Мадам Бессе напевала вполголоса какую-то народную песенку, пока они разбирали большие плетеные корзины, с которыми она три раза в неделю ходила на рынок. Пол, выложенный белой плиткой, и белые шкафы делали кухню уютной и оживленной. Высокие длинные столы, как и большая плита с грилем, были выложены красной плиткой, и Стефани залюбовалась пиршеством цвета и красок, пока они с мадам Бессе вынимали из корзин и складывали горкой блестящие фиолетовые баклажаны, апельсины, лимоны, лук-порей, красновато-коричневый картофель, краснокочанную капусту, черные сморщившиеся маринованные маслины, бледно-зеленые листья эндивия, темно-зеленый шпинат и мангольд. И все эти дары природы, посуда с медным дном, банки с вареньем и уксусом ярко отсвечивали на фоне свинцово-серых окон, по которым струился дождь. У Стефани было чувство умиротворения, которое томительно, медленно росло, пока они с мадам Бессе трудились вместе. Интересно, много ли у меня было подруг, подумала она, убирая банку прованского масла золотисто-зеленого цвета и сыр из козьего молока в листьях каштана. Много, я уверена. Уверена, у меня была очень близкая подруга. Иной раз это самое лучшее, что только может быть.
– На обед у мадам будет тушеная курятина, – объявила мадам Бессе, внимательно разглядывая двух бледных куриц. Расправив крылышки, она разложила их на столе, чтобы выщипать перья, ускользнувшие от внимания мясника. – И салат из листьев эндивия. Может быть, мадам хотела бы что-нибудь еще?
Стефани ссыпала мелкий картофель в корзину.
– Я хотела бы, чтобы вы перестали называть меня «мадам».
– Но как же мне тогда вас называть, мадам?
– У меня есть имя.
– Называть вас по имени? Ах, мадам, это никуда не годится! Я же говорила: меня учили, что принято, а что не принято. А это, ясное дело, не принято. У меня просто язык не повернется звать вас по имени. Нет, мадам, это уму непостижимо.
Стефани вздохнула.
– Столько правил, столько условностей… – Две картофелины упали на пол, и она нагнулась, чтобы поднять их. – Вы с миссис Тиркелл так похожи одна на другую: так соблюдаете условности…
– С кем, мадам?
Стефани выпрямилась.
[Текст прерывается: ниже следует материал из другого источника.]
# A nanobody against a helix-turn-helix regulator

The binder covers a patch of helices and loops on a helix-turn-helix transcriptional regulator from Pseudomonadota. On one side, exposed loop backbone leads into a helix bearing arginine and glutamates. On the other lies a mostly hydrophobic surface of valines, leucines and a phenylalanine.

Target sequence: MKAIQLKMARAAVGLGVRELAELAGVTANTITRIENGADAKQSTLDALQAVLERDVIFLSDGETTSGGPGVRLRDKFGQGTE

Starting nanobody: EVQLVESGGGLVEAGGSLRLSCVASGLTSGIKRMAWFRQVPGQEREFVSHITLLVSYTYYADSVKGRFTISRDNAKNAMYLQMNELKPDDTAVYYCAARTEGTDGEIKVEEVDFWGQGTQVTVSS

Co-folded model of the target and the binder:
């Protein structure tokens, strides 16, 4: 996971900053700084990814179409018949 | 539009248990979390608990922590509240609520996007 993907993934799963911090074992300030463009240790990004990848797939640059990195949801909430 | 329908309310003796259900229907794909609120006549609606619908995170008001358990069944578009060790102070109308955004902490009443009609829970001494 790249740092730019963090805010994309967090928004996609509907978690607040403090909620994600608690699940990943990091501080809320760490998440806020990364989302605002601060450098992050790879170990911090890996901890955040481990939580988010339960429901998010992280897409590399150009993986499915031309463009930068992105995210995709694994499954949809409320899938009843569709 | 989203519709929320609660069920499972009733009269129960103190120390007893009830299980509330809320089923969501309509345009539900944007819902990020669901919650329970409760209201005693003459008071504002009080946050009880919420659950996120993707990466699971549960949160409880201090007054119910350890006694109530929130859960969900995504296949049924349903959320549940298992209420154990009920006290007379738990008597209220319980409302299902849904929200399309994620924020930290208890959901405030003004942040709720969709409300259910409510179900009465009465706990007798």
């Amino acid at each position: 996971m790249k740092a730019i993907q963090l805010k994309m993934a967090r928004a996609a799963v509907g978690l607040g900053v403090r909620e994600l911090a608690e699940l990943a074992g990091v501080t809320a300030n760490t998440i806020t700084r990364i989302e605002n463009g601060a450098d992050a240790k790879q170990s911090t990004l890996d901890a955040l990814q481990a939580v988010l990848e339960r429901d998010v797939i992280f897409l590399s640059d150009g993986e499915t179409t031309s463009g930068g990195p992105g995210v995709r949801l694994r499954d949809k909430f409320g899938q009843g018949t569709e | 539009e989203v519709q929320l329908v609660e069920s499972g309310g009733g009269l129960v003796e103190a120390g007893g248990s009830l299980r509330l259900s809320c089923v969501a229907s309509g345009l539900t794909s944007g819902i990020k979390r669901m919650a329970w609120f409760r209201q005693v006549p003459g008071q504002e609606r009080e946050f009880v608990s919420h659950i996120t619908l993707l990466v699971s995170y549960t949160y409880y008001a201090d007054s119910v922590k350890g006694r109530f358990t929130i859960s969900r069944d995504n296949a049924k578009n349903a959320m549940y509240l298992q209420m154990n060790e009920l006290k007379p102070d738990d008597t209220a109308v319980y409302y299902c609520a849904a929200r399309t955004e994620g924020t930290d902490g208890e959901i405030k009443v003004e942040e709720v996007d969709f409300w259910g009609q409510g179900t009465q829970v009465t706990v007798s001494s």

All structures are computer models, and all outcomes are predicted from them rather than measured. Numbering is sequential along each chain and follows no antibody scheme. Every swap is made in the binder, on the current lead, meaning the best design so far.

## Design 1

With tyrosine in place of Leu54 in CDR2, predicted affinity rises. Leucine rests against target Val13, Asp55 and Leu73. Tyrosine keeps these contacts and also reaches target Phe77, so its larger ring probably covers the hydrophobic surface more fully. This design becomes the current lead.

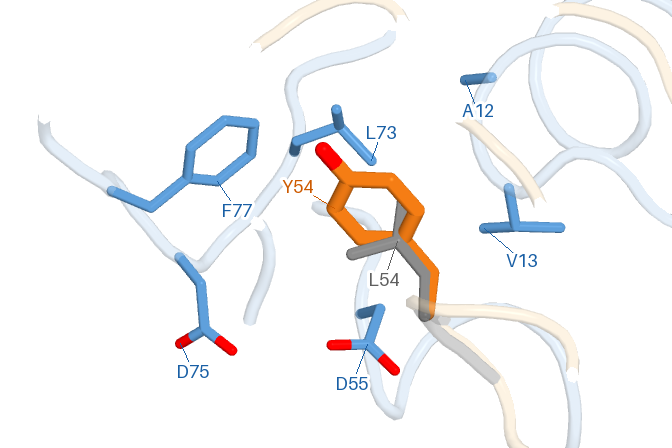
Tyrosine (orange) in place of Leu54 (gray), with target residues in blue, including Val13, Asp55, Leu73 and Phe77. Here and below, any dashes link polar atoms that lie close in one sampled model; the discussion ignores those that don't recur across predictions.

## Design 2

Глаза у нее заблестели.
– С миссис Тиркелл.
– А кто это, мадам?
– А-а… это одна женщина, с которой я когда-то была знакома. – Она сказала это беспечным тоном, но в глубине души разволновалась. Миссис Тиркелл. Наверное, она такая же экономка, как и мадам Бессе. Где это было? Не знаю, но пока это неважно, потому что я начинаю вспоминать. Я начинаю вспоминать.